[Dataset records Boundary: Start]

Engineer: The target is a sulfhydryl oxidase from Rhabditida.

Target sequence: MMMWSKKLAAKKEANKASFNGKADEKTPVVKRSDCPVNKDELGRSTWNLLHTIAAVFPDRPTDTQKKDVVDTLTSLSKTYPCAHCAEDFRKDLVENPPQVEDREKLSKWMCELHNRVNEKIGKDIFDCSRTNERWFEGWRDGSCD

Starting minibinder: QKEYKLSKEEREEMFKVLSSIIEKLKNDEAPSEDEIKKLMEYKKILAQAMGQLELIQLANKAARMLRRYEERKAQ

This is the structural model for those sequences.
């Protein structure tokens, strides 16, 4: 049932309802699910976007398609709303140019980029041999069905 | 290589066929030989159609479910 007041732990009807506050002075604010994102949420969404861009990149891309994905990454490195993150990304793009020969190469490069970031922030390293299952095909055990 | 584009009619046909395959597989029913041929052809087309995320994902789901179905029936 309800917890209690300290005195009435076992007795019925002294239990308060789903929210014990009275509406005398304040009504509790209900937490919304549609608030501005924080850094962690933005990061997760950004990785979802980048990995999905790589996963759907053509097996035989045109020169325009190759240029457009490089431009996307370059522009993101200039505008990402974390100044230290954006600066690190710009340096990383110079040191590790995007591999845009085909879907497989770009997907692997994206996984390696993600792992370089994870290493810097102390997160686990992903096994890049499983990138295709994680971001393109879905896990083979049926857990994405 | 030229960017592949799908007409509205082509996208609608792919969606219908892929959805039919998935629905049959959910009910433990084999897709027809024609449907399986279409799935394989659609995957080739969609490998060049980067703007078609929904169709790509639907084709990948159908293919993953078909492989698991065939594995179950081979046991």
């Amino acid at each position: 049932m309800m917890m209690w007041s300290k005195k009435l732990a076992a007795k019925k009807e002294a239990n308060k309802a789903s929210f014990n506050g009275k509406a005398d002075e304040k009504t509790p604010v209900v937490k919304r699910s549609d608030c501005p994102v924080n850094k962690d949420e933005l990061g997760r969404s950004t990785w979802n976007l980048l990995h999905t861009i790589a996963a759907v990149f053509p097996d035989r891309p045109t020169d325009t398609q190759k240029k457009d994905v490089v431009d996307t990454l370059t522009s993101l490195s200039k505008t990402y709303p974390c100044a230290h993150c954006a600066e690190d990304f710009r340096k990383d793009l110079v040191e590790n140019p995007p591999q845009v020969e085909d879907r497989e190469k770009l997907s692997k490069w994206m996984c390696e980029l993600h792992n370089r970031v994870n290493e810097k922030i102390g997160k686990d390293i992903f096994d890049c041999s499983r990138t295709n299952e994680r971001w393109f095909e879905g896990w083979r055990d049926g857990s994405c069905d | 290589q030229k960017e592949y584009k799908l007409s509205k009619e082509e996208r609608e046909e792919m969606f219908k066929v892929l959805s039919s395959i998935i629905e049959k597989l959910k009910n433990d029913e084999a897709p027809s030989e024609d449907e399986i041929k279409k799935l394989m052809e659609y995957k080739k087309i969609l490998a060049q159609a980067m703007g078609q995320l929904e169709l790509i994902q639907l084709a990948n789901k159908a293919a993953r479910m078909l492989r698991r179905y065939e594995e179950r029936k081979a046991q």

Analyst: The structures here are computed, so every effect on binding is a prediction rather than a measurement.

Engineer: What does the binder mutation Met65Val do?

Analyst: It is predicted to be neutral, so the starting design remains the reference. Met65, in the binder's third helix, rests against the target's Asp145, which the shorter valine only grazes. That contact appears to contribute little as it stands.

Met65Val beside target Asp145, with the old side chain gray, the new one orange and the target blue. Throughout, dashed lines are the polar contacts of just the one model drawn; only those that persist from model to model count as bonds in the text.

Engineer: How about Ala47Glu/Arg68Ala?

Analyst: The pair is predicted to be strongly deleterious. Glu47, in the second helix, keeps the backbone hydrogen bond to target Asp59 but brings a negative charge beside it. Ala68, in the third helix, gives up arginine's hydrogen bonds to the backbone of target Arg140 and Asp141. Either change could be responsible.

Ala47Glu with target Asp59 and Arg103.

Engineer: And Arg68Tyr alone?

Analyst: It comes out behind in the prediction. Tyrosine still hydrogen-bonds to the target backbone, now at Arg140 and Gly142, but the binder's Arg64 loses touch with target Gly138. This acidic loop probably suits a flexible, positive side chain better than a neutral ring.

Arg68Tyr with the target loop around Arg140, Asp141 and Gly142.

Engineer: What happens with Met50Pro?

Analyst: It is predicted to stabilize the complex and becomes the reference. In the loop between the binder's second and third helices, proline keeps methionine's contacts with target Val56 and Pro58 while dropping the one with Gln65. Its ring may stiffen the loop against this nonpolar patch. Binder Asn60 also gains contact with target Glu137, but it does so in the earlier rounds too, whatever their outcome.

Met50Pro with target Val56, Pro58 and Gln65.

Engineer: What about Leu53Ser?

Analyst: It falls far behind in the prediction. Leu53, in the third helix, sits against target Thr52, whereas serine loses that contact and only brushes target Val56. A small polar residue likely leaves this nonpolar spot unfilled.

[Dataset records Boundary: End]
[Dataset records Boundary: Start]

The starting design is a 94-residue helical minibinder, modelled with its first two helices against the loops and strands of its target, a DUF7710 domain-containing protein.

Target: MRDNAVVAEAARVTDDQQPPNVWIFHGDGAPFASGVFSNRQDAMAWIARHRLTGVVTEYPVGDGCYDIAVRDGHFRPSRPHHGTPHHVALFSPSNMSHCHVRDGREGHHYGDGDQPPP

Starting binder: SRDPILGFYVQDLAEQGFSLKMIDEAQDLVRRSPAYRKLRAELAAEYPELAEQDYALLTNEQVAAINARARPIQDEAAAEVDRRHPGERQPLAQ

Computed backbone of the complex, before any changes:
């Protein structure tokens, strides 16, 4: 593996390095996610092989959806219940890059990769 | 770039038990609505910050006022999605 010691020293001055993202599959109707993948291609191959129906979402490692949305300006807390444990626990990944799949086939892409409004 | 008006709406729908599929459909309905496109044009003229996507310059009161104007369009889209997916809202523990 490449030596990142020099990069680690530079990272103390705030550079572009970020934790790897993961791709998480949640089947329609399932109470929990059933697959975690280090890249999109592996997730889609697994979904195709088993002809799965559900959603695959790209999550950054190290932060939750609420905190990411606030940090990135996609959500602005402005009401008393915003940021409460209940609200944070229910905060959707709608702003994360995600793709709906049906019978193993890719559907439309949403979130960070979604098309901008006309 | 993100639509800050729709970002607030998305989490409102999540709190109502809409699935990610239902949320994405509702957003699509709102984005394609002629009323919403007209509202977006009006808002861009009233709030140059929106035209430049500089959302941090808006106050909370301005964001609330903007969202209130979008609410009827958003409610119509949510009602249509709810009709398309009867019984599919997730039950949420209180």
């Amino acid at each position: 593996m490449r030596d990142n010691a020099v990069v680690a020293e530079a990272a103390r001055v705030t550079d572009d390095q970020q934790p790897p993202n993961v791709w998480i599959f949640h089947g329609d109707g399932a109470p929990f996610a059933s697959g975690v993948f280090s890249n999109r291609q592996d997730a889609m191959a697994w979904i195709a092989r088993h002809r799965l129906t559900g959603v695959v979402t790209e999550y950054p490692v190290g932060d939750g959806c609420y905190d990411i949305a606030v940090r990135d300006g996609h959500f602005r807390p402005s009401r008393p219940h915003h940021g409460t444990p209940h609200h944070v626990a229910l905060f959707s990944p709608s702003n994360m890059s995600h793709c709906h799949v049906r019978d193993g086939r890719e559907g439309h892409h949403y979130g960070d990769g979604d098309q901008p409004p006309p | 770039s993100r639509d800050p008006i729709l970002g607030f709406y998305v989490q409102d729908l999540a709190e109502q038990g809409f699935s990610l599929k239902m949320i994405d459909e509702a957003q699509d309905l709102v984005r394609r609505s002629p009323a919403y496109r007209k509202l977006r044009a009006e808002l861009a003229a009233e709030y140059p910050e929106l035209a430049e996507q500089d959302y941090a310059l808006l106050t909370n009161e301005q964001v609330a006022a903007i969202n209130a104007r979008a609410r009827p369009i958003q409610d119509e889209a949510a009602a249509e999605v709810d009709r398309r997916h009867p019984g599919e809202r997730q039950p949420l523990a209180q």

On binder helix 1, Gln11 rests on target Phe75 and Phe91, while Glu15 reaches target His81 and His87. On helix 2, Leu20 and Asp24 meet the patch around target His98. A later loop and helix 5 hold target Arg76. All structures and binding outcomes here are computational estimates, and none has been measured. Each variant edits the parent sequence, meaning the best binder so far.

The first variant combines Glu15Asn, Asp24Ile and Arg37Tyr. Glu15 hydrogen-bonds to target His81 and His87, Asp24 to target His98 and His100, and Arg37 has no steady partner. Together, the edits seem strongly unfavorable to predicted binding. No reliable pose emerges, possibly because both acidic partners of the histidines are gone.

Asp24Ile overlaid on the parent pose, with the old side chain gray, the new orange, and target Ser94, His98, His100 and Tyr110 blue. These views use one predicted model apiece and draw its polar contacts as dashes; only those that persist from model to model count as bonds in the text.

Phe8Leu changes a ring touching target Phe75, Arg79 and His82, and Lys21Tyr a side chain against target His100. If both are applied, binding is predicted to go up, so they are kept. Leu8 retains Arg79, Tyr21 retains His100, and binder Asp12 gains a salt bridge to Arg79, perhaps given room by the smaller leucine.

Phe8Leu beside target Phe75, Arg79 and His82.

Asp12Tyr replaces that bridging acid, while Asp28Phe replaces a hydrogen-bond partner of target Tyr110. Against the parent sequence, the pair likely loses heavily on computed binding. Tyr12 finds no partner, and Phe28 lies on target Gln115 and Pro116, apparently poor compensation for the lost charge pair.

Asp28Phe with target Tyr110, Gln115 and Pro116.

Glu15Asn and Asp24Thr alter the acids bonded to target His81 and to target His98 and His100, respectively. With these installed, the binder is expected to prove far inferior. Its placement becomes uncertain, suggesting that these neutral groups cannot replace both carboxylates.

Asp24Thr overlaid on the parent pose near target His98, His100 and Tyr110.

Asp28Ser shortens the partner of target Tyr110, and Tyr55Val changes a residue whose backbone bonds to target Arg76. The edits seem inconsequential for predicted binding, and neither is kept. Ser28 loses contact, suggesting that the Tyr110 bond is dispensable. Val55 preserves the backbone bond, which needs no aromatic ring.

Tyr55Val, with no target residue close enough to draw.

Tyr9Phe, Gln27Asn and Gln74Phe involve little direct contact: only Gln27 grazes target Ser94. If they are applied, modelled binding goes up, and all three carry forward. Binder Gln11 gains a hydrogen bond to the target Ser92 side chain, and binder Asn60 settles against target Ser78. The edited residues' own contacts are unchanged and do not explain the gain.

[Dataset records Boundary: End]

■ Try it ■
Retype exactly the lines of the data above that fall between the line with "Engineer: The target" and the line with "This is the", inclusive, and add nothing.

■ Expected output ■
Engineer: The target is a sulfhydryl oxidase from Rhabditida.

Target sequence: MMMWSKKLAAKKEANKASFNGKADEKTPVVKRSDCPVNKDELGRSTWNLLHTIAAVFPDRPTDTQKKDVVDTLTSLSKTYPCAHCAEDFRKDLVENPPQVEDREKLSKWMCELHNRVNEKIGKDIFDCSRTNERWFEGWRDGSCD

Starting minibinder: QKEYKLSKEEREEMFKVLSSIIEKLKNDEAPSEDEIKKLMEYKKILAQAMGQLELIQLANKAARMLRRYEERKAQ

This is the structural model for those sequences.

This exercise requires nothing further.